# Task to carry out:
Whenever a line in the data holds the string "YqeY", copy that line.

# Collected data entries:
--------------------------------------------------

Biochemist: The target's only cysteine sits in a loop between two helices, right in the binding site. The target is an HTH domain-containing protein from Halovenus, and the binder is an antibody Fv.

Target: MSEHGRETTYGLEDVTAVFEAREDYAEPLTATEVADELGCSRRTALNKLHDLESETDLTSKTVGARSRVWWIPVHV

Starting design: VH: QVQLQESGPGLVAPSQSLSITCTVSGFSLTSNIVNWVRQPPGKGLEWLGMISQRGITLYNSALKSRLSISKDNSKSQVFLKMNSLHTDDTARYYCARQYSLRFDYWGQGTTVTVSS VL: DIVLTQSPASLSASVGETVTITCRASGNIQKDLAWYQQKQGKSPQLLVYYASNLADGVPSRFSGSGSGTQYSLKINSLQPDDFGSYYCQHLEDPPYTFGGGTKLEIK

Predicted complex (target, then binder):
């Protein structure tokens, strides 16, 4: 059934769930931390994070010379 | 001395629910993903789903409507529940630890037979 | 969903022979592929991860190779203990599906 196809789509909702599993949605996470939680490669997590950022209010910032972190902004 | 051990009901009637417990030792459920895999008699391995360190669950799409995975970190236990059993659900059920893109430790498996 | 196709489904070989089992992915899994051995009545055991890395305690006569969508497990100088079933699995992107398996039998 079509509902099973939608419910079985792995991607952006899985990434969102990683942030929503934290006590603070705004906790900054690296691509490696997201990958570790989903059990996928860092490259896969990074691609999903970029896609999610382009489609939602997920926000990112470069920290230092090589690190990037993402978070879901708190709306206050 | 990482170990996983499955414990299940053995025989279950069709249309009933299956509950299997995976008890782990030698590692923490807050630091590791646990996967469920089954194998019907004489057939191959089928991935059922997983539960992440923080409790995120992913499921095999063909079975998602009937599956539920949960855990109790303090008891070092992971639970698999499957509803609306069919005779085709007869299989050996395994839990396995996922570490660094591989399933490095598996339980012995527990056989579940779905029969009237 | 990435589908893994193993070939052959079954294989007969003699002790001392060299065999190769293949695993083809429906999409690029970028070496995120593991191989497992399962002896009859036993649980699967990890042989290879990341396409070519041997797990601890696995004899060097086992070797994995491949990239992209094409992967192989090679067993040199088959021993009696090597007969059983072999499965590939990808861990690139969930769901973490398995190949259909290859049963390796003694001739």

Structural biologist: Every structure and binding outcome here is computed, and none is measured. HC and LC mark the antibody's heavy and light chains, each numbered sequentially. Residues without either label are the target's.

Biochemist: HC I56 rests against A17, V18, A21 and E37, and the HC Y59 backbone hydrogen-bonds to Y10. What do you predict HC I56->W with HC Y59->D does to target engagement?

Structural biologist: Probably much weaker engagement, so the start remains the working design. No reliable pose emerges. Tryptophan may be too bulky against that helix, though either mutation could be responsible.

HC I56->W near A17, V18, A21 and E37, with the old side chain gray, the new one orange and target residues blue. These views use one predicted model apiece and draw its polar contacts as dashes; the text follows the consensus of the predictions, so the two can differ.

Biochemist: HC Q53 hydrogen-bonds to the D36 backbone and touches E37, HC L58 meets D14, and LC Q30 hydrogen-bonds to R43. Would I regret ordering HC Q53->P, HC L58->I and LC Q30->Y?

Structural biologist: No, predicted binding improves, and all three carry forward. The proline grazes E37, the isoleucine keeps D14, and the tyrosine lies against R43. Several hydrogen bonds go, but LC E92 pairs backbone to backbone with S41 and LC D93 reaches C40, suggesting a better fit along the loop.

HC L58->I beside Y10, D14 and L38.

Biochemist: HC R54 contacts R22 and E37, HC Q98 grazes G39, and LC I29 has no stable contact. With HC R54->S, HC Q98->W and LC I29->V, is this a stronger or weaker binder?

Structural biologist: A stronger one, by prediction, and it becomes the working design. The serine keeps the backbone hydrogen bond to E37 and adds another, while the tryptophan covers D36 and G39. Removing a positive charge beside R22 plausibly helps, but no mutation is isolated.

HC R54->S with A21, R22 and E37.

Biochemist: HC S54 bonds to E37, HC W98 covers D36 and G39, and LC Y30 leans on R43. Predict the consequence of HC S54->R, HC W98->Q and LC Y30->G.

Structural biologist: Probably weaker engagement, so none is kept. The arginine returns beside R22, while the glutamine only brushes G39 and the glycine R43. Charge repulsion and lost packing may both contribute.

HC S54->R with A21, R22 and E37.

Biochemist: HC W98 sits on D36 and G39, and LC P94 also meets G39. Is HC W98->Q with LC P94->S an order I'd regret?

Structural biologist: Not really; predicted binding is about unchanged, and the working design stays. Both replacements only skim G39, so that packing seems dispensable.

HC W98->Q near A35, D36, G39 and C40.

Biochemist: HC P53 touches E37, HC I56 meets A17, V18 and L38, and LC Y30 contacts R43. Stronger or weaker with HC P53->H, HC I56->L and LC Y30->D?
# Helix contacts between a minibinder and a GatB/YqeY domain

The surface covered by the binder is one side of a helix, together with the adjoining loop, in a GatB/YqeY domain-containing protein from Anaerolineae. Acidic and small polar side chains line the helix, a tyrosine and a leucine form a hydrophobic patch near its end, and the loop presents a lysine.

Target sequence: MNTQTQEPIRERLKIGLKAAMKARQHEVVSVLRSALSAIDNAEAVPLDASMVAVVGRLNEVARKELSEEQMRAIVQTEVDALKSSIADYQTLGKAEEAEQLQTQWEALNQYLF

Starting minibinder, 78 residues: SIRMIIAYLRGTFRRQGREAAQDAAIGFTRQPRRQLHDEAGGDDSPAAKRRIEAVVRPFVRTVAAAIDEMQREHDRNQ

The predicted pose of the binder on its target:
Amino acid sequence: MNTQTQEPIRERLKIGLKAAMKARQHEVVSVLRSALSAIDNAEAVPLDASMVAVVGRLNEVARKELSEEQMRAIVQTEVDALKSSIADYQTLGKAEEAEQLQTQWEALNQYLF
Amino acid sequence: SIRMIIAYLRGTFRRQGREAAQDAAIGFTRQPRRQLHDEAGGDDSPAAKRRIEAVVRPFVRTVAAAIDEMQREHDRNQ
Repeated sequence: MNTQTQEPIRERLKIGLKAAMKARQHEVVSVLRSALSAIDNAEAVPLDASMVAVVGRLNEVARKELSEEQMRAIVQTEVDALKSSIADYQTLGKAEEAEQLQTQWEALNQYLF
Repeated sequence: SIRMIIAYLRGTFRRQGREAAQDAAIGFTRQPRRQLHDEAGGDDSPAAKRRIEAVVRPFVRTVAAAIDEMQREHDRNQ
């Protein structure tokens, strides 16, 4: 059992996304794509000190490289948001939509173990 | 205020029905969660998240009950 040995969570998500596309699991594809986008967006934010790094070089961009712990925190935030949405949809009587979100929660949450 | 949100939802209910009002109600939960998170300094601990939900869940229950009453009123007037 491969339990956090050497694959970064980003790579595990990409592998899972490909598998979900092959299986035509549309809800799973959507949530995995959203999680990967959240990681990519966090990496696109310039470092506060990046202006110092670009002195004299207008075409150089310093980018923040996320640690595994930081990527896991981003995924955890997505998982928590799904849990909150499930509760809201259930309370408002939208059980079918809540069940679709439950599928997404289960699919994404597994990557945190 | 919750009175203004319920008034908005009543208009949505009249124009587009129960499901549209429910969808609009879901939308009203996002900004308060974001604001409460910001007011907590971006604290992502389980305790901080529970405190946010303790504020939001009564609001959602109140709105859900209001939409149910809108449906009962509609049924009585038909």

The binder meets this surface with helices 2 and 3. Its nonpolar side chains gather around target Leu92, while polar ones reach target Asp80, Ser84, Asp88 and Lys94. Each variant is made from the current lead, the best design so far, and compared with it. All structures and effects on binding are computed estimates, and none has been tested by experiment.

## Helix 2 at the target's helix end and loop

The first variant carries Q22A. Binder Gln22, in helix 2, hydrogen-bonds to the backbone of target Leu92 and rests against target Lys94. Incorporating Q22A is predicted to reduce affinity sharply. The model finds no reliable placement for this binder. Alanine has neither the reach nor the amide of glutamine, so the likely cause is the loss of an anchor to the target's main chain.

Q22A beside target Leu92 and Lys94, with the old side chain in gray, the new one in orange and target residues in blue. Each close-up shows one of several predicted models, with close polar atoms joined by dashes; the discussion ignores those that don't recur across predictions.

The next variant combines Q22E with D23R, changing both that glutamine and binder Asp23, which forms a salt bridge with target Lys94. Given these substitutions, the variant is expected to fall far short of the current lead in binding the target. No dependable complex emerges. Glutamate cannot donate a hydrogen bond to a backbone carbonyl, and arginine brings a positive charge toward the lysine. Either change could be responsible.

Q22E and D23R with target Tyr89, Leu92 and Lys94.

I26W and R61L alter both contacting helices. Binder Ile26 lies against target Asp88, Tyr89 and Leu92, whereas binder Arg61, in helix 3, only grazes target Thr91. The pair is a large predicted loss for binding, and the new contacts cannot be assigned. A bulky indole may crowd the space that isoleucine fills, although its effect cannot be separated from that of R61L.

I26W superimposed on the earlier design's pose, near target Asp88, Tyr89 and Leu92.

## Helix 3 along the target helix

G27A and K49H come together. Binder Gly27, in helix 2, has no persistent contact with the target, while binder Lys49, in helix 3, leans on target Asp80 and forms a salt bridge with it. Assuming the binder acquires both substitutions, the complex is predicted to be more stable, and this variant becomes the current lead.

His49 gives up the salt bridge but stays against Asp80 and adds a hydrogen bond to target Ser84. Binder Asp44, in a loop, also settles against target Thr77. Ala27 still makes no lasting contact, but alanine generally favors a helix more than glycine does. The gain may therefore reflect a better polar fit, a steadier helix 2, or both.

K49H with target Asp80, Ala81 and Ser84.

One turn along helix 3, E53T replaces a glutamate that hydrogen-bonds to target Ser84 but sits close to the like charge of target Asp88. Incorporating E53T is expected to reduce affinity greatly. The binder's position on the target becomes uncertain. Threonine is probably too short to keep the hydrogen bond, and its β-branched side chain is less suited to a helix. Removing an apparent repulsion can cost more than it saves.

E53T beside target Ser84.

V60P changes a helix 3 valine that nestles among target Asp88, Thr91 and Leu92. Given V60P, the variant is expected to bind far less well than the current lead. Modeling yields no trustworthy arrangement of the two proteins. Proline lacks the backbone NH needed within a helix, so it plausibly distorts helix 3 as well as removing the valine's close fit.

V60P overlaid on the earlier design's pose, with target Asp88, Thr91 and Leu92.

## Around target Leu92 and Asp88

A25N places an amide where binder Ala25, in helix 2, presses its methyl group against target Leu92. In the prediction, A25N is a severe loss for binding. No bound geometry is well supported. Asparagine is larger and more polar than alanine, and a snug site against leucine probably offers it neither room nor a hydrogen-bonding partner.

--------------------------------------------------

# Your response:
# Helix contacts between a minibinder and a GatB/YqeY domain
The surface covered by the binder is one side of a helix, together with the adjoining loop, in a GatB/YqeY domain-containing protein from Anaerolineae. Acidic and small polar side chains line the helix, a tyrosine and a leucine form a hydrophobic patch near its end, and the loop presents a lysine.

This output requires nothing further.